Work instructions |
Report back each line of the data that contains the word "domain".

Dataset |
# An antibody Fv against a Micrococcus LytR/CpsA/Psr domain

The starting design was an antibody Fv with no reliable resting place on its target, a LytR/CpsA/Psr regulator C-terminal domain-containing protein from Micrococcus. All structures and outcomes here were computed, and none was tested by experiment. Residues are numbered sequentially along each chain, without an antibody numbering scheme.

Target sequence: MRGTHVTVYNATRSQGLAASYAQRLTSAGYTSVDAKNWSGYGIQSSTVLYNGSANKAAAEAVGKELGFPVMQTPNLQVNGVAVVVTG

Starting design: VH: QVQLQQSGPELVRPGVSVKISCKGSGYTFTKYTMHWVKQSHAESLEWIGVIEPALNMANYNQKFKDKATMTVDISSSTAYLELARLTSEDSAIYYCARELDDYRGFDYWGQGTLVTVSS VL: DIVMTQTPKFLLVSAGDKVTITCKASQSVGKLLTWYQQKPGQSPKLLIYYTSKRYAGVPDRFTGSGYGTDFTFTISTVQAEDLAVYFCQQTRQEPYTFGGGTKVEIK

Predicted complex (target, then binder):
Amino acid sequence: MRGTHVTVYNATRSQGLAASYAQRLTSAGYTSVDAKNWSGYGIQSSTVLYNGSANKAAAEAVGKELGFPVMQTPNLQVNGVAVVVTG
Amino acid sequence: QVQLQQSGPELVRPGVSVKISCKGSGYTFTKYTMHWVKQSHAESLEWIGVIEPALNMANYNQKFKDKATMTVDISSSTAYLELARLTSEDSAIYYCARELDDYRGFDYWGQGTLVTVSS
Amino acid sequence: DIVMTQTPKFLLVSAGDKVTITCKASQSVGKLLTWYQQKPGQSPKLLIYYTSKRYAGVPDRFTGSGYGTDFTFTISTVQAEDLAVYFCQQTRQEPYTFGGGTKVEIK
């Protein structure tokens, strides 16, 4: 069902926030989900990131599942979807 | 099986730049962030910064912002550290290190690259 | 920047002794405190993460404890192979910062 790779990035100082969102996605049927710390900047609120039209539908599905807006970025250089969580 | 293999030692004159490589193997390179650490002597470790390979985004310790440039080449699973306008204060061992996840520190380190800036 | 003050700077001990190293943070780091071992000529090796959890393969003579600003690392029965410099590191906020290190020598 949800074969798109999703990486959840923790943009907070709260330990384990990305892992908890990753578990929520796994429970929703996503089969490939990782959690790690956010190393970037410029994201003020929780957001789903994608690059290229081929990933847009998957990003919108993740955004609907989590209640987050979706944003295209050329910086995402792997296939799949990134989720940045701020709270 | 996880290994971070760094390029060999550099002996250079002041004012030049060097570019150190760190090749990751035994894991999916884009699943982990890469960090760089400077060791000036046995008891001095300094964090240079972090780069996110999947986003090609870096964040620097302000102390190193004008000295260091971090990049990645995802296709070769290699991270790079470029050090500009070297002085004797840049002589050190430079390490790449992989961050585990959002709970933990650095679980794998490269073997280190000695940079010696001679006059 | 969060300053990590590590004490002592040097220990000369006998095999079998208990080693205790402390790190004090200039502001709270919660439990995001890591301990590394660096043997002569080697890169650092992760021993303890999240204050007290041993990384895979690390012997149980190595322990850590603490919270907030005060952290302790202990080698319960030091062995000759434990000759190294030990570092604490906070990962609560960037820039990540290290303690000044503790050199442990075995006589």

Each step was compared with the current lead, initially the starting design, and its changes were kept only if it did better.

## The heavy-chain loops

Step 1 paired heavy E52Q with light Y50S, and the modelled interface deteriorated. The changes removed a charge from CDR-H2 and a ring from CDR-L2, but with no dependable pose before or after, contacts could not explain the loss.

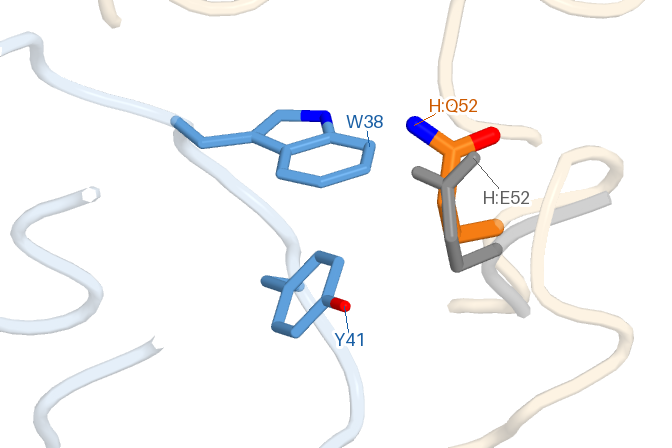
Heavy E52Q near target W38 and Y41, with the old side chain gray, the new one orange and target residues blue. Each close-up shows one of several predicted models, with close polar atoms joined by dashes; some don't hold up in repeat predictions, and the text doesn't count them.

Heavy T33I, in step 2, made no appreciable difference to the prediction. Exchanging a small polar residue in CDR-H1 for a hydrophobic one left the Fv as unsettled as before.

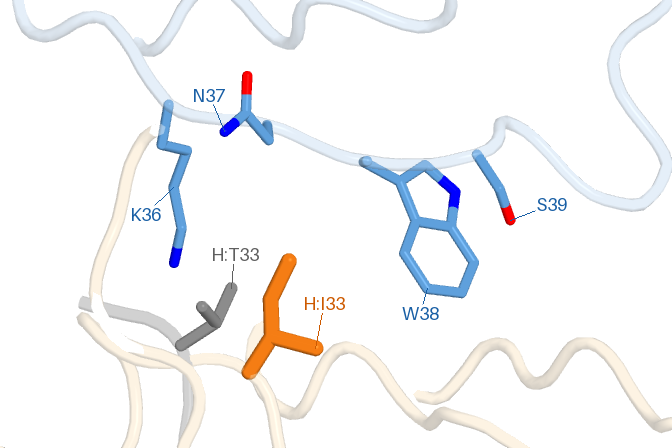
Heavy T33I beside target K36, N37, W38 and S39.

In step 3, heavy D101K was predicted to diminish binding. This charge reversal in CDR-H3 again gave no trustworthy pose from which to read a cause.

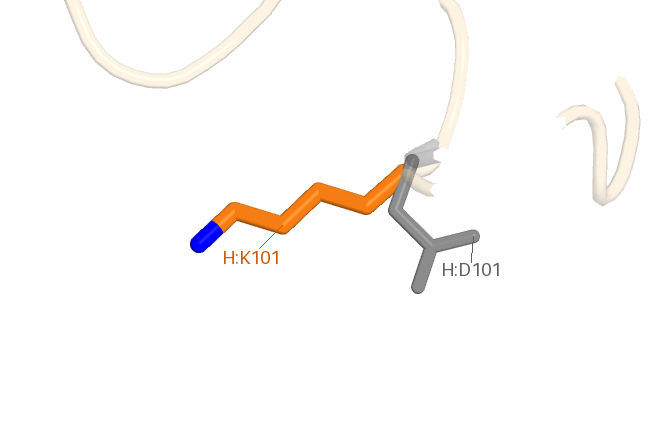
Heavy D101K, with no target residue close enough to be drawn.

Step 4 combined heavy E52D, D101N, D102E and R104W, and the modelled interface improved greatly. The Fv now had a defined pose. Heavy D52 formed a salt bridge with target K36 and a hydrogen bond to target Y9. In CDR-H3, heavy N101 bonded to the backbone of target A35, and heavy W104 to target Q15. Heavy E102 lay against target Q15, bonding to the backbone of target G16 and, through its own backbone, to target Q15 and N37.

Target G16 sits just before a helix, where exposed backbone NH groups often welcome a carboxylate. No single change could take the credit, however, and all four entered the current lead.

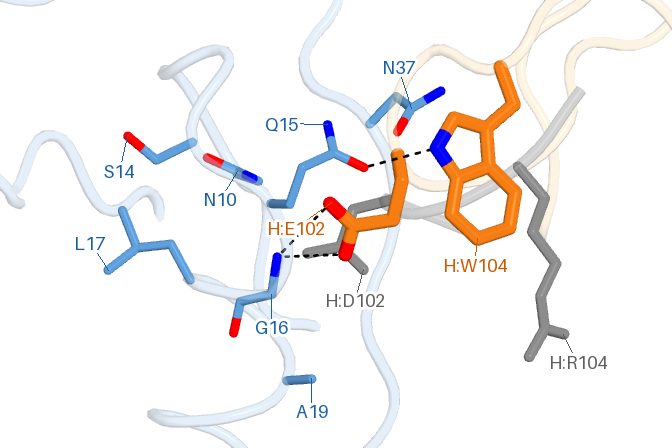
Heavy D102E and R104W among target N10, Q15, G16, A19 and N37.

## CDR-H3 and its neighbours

Written response |
# An antibody Fv against a Micrococcus LytR/CpsA/Psr domain
The starting design was an antibody Fv with no reliable resting place on its target, a LytR/CpsA/Psr regulator C-terminal domain-containing protein from Micrococcus. All structures and outcomes here were computed, and none was tested by experiment. Residues are numbered sequentially along each chain, without an antibody numbering scheme.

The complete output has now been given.